To do: A single count is required: the lines of the data below in which the word "lysine" occurs.

Provided material:

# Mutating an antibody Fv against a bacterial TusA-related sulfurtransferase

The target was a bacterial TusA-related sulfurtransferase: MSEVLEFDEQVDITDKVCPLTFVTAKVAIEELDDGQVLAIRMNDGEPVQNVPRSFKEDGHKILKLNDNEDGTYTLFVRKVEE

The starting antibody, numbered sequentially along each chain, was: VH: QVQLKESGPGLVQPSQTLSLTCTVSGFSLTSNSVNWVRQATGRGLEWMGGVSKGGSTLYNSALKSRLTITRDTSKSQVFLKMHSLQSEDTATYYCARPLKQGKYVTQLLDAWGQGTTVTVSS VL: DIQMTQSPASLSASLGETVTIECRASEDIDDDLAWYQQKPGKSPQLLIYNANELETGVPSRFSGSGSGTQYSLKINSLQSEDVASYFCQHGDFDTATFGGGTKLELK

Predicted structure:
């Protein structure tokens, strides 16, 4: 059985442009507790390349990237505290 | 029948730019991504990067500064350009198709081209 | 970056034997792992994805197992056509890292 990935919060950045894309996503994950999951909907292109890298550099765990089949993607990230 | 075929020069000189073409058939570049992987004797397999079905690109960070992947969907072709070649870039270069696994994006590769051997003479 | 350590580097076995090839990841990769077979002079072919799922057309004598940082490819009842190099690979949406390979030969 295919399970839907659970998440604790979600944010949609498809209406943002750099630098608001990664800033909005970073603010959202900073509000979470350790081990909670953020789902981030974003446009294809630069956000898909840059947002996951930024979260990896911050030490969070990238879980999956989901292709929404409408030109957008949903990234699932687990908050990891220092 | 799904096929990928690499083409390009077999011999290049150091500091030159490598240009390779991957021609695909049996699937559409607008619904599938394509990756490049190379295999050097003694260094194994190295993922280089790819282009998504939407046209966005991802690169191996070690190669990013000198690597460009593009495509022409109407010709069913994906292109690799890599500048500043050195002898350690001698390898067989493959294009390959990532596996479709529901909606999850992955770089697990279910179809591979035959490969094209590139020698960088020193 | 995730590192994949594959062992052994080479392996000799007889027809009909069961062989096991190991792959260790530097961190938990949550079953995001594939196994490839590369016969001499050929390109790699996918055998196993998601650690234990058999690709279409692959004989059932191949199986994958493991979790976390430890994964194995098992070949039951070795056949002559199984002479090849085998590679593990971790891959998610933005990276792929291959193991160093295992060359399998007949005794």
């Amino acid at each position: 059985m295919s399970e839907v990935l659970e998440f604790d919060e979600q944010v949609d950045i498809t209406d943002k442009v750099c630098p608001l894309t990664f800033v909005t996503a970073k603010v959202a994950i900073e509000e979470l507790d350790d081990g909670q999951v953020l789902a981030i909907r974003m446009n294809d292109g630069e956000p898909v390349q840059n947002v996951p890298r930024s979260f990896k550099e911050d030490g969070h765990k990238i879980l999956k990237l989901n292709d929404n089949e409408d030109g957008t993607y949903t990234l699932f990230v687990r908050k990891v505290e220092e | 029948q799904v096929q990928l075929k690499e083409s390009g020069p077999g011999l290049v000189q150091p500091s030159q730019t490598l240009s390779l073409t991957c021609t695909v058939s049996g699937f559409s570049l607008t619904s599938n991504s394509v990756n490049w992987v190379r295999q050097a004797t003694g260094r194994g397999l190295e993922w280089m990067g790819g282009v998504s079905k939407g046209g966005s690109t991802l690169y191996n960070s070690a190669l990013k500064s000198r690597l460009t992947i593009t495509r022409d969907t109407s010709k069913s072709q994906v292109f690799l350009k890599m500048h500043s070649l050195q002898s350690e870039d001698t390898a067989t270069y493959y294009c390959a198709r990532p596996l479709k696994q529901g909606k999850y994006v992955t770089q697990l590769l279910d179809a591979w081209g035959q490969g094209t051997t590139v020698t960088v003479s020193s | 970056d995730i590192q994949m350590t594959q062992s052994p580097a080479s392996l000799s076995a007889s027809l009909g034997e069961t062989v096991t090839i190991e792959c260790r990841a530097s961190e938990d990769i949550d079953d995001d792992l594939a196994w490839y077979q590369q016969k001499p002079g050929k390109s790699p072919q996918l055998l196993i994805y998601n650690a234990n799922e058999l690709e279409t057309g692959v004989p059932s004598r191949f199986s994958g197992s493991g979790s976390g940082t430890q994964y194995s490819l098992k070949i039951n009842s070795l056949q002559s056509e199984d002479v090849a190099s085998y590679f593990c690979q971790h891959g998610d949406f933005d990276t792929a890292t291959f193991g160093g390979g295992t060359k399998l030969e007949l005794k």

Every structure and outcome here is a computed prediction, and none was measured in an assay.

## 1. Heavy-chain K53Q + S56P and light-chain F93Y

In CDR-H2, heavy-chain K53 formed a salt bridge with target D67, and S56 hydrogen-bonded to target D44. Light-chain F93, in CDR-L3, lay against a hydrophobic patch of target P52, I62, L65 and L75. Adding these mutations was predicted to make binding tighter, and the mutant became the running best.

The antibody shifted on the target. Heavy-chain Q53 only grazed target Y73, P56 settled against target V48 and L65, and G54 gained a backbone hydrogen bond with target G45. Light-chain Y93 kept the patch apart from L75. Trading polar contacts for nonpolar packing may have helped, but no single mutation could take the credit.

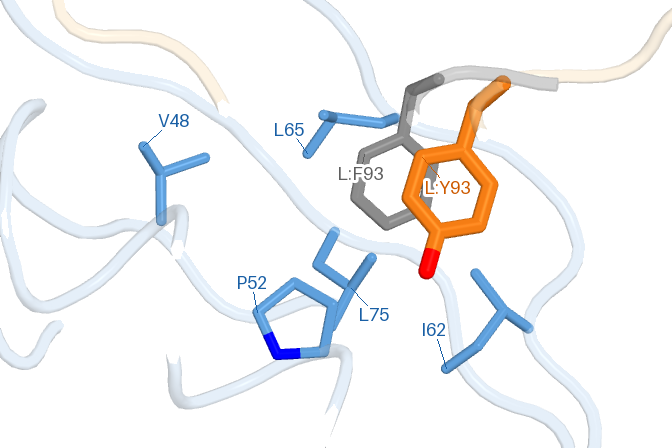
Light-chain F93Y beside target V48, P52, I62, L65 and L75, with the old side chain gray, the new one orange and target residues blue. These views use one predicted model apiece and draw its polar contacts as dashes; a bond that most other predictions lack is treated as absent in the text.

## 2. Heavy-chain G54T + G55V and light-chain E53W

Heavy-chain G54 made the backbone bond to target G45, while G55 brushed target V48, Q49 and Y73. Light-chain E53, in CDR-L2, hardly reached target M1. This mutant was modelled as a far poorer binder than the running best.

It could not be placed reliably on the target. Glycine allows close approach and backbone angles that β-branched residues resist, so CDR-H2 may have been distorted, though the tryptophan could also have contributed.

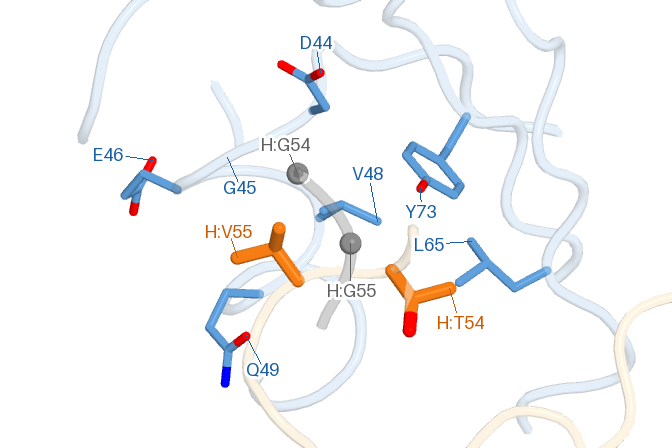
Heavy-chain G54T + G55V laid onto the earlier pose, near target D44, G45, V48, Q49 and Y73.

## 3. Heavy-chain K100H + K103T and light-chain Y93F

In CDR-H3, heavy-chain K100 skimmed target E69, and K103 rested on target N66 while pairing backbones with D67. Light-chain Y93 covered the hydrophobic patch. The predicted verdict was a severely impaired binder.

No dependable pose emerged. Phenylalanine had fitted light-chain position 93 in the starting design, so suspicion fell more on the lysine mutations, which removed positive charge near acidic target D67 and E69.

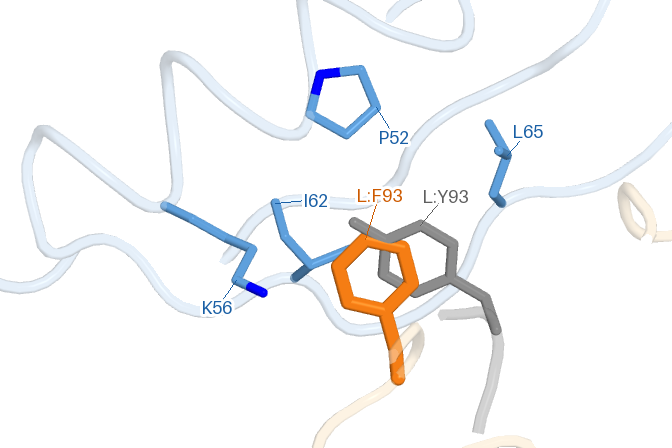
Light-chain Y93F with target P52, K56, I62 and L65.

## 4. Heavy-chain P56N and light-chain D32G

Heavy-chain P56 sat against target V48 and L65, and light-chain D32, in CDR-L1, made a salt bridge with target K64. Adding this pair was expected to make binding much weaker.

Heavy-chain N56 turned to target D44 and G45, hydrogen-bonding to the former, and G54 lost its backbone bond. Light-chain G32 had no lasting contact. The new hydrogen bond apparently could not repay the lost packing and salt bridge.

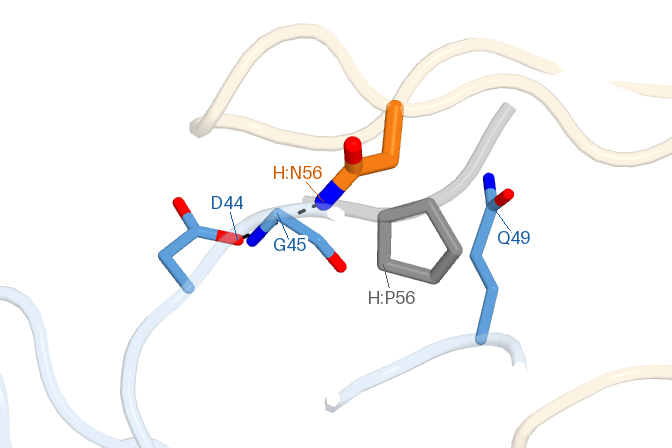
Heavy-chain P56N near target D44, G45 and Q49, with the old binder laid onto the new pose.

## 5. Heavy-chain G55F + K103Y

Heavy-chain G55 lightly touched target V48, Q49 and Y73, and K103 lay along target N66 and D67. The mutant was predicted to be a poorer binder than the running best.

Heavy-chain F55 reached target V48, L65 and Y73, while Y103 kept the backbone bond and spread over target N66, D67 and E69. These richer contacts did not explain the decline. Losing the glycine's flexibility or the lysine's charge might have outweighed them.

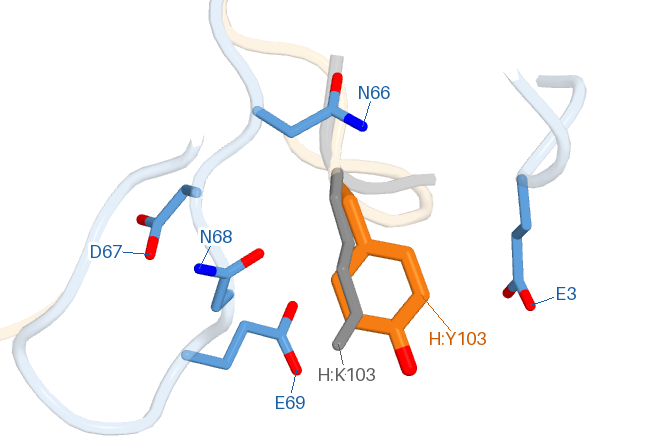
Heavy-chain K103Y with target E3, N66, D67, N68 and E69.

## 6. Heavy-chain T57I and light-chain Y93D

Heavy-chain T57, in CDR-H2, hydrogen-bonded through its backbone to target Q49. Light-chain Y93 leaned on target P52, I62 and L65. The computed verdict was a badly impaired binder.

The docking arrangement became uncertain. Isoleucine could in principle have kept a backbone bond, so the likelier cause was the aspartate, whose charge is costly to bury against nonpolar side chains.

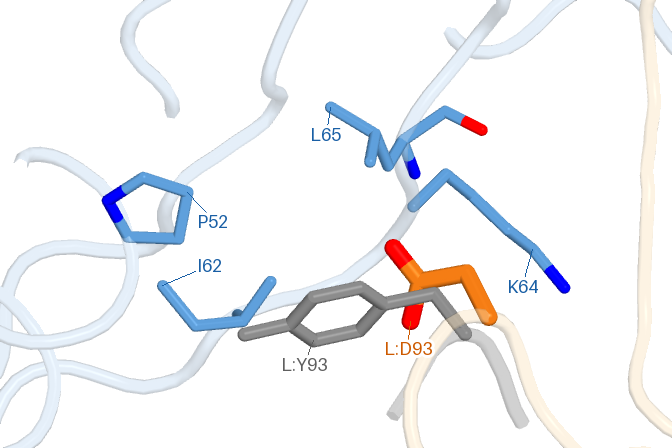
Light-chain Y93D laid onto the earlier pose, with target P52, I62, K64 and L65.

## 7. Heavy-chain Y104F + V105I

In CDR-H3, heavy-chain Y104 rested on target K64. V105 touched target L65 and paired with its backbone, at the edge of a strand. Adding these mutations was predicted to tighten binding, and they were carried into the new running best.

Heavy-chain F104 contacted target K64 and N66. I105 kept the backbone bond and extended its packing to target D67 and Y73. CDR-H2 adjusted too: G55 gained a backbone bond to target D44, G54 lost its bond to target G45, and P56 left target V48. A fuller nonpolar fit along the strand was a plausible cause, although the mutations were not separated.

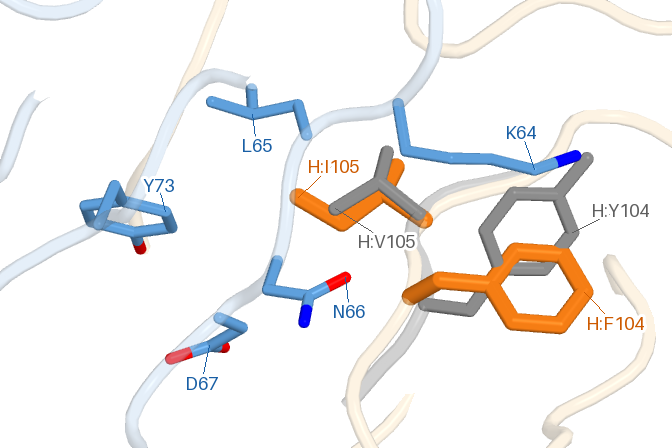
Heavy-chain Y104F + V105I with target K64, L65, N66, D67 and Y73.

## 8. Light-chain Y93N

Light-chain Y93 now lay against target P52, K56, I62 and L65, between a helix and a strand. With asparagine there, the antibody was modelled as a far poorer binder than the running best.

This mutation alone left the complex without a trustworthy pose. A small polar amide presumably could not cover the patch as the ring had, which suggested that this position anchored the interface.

Result of this task: 2